- WORK ORDER -
Collect from the data below each line with "bonds".

(MATERIALS PROVIDED)

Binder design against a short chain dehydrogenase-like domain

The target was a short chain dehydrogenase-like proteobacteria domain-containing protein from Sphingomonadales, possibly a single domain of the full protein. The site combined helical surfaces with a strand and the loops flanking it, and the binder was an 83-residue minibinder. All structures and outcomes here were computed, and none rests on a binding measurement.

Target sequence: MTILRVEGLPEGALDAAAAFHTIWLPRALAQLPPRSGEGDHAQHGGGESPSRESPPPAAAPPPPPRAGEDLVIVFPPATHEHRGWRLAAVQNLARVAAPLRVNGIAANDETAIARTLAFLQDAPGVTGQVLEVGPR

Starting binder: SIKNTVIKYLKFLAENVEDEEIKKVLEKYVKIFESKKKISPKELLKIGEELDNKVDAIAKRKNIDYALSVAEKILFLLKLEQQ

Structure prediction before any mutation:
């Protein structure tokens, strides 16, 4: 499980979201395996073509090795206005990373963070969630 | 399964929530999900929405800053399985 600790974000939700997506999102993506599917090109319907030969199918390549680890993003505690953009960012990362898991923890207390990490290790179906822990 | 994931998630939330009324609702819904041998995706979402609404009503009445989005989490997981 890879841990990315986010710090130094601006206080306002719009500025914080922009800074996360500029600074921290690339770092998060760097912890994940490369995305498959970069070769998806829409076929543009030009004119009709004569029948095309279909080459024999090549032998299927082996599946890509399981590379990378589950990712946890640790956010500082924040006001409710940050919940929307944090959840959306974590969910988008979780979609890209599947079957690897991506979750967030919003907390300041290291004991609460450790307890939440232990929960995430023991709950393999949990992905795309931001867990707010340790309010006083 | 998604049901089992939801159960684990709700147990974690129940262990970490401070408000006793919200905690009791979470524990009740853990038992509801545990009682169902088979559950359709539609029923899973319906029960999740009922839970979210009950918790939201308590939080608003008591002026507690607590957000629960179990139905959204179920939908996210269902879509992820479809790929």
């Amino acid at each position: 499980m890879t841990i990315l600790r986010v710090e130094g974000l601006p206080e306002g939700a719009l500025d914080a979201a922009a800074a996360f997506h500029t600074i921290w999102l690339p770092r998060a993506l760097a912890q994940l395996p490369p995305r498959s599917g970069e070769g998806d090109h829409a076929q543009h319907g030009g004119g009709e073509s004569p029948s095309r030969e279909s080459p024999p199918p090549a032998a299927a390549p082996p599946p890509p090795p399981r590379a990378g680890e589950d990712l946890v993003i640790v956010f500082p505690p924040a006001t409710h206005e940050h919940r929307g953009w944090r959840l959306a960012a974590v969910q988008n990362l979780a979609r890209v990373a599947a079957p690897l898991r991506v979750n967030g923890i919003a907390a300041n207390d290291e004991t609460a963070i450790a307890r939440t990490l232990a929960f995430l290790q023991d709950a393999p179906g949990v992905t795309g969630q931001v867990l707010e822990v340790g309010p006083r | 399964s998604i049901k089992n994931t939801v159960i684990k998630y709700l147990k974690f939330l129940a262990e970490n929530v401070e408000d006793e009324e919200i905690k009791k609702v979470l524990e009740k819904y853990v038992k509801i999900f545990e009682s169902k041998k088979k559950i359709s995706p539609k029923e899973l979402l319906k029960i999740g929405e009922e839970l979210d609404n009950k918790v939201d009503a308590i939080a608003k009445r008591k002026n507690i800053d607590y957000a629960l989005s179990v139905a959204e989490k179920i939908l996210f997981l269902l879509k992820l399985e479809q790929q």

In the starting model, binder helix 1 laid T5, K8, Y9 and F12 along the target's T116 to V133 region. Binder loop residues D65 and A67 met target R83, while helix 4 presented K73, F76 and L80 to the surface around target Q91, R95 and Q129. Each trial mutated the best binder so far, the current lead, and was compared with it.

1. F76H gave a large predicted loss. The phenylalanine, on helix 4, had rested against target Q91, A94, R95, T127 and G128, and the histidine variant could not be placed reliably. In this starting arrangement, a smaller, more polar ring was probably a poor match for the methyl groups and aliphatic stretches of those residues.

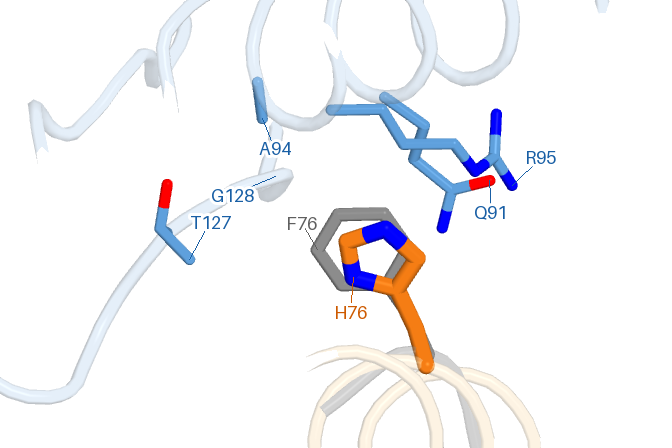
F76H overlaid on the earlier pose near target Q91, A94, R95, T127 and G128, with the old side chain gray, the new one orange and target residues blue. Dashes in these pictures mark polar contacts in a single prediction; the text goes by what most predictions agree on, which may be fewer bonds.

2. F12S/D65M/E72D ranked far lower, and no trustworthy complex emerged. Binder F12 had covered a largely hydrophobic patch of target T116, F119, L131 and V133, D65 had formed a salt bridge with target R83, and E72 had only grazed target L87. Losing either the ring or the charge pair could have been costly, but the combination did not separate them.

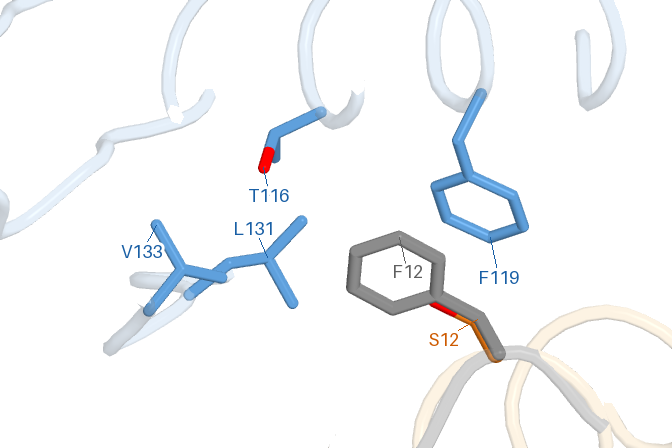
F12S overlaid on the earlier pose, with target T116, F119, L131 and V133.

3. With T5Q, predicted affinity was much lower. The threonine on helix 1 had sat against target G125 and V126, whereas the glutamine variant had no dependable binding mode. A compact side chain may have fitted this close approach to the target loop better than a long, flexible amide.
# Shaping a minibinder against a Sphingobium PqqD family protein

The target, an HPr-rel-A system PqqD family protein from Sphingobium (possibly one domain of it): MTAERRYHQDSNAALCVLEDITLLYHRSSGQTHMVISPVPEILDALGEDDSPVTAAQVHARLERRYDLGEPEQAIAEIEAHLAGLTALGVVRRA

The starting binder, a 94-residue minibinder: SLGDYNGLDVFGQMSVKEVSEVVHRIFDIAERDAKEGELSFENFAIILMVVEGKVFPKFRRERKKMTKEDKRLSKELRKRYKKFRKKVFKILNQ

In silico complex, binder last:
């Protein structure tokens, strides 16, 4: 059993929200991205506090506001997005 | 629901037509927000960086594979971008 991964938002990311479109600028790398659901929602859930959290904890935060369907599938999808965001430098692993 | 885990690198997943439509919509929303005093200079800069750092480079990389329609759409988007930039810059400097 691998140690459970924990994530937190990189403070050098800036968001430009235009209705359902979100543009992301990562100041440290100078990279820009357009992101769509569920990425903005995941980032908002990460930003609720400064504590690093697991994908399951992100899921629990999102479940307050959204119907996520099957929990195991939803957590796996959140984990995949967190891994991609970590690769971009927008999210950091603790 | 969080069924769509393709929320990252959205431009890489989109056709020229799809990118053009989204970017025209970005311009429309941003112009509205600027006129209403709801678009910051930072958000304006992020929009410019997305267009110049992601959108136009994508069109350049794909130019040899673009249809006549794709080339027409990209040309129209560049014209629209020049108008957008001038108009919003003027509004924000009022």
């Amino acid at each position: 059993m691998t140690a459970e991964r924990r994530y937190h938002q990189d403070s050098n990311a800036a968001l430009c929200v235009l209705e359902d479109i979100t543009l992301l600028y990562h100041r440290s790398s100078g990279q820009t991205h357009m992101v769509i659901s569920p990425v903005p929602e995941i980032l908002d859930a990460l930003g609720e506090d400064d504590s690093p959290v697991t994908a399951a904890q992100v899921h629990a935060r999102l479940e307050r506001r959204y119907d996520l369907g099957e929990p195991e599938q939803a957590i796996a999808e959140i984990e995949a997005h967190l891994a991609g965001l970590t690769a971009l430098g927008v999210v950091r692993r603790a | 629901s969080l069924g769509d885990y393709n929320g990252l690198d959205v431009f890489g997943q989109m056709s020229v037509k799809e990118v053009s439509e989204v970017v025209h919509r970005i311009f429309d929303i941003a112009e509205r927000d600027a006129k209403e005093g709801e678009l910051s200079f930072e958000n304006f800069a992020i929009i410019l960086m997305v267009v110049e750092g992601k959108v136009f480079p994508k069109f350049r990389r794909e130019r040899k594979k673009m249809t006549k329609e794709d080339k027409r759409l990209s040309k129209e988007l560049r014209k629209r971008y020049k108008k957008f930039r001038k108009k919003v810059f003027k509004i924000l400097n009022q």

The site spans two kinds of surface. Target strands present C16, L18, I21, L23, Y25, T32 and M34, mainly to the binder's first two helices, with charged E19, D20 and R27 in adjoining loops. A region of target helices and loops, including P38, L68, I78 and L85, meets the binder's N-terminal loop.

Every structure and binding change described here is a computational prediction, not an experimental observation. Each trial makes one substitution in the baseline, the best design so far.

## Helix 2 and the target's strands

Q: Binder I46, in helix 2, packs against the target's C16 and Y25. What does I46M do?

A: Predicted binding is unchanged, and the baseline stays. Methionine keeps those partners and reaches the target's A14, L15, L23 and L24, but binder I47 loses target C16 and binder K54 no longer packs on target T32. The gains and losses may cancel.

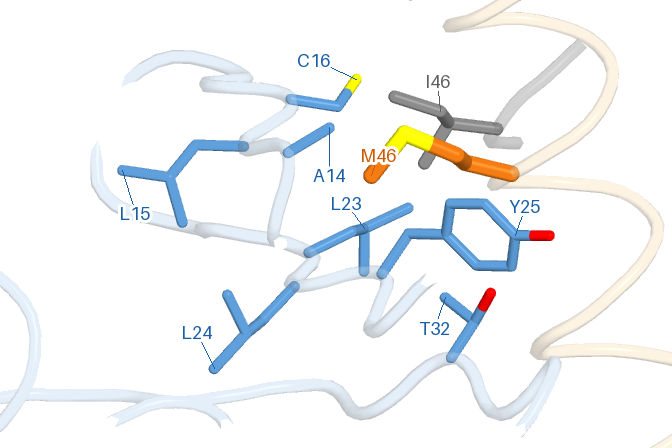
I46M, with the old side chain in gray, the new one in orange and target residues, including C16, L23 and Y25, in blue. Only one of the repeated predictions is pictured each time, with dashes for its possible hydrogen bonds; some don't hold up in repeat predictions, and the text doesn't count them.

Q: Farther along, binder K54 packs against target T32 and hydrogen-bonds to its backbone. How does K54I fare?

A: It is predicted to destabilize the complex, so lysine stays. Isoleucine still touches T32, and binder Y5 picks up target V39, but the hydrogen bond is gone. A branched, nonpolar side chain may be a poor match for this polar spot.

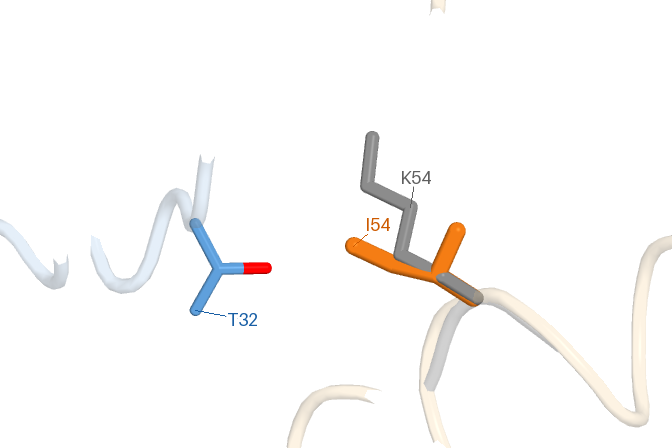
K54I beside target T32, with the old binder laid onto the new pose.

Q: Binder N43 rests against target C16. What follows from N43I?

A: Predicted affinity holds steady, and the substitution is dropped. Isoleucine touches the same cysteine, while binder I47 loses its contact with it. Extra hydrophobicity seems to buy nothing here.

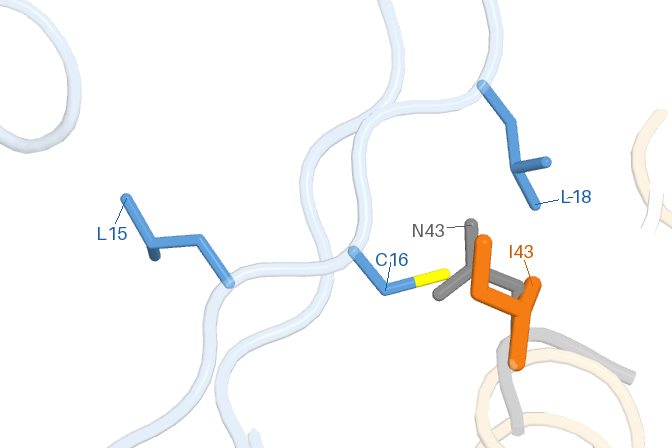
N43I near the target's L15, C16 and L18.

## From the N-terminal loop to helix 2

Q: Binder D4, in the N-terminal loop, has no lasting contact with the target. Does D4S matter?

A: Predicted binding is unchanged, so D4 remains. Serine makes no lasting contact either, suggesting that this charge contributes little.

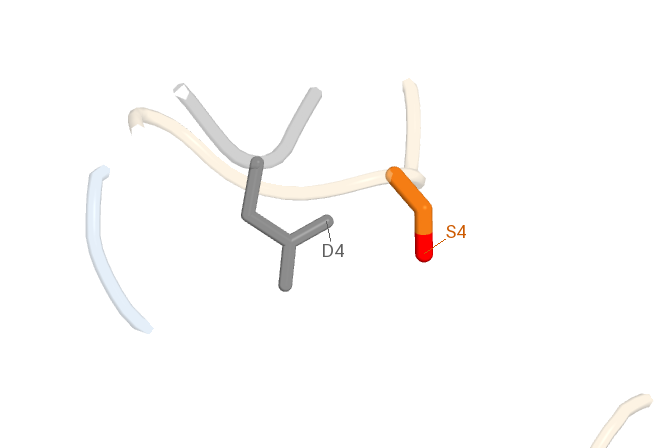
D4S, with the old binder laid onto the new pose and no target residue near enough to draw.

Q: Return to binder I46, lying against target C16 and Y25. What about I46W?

(End MATERIALS PROVIDED)

- WRITTEN SOLUTION -
F76H overlaid on the earlier pose near target Q91, A94, R95, T127 and G128, with the old side chain gray, the new one orange and target residues blue. Dashes in these pictures mark polar contacts in a single prediction; the text goes by what most predictions agree on, which may be fewer bonds.
I46M, with the old side chain in gray, the new one in orange and target residues, including C16, L23 and Y25, in blue. Only one of the repeated predictions is pictured each time, with dashes for its possible hydrogen bonds; some don't hold up in repeat predictions, and the text doesn't count them.
Q: Farther along, binder K54 packs against target T32 and hydrogen-bonds to its backbone. How does K54I fare?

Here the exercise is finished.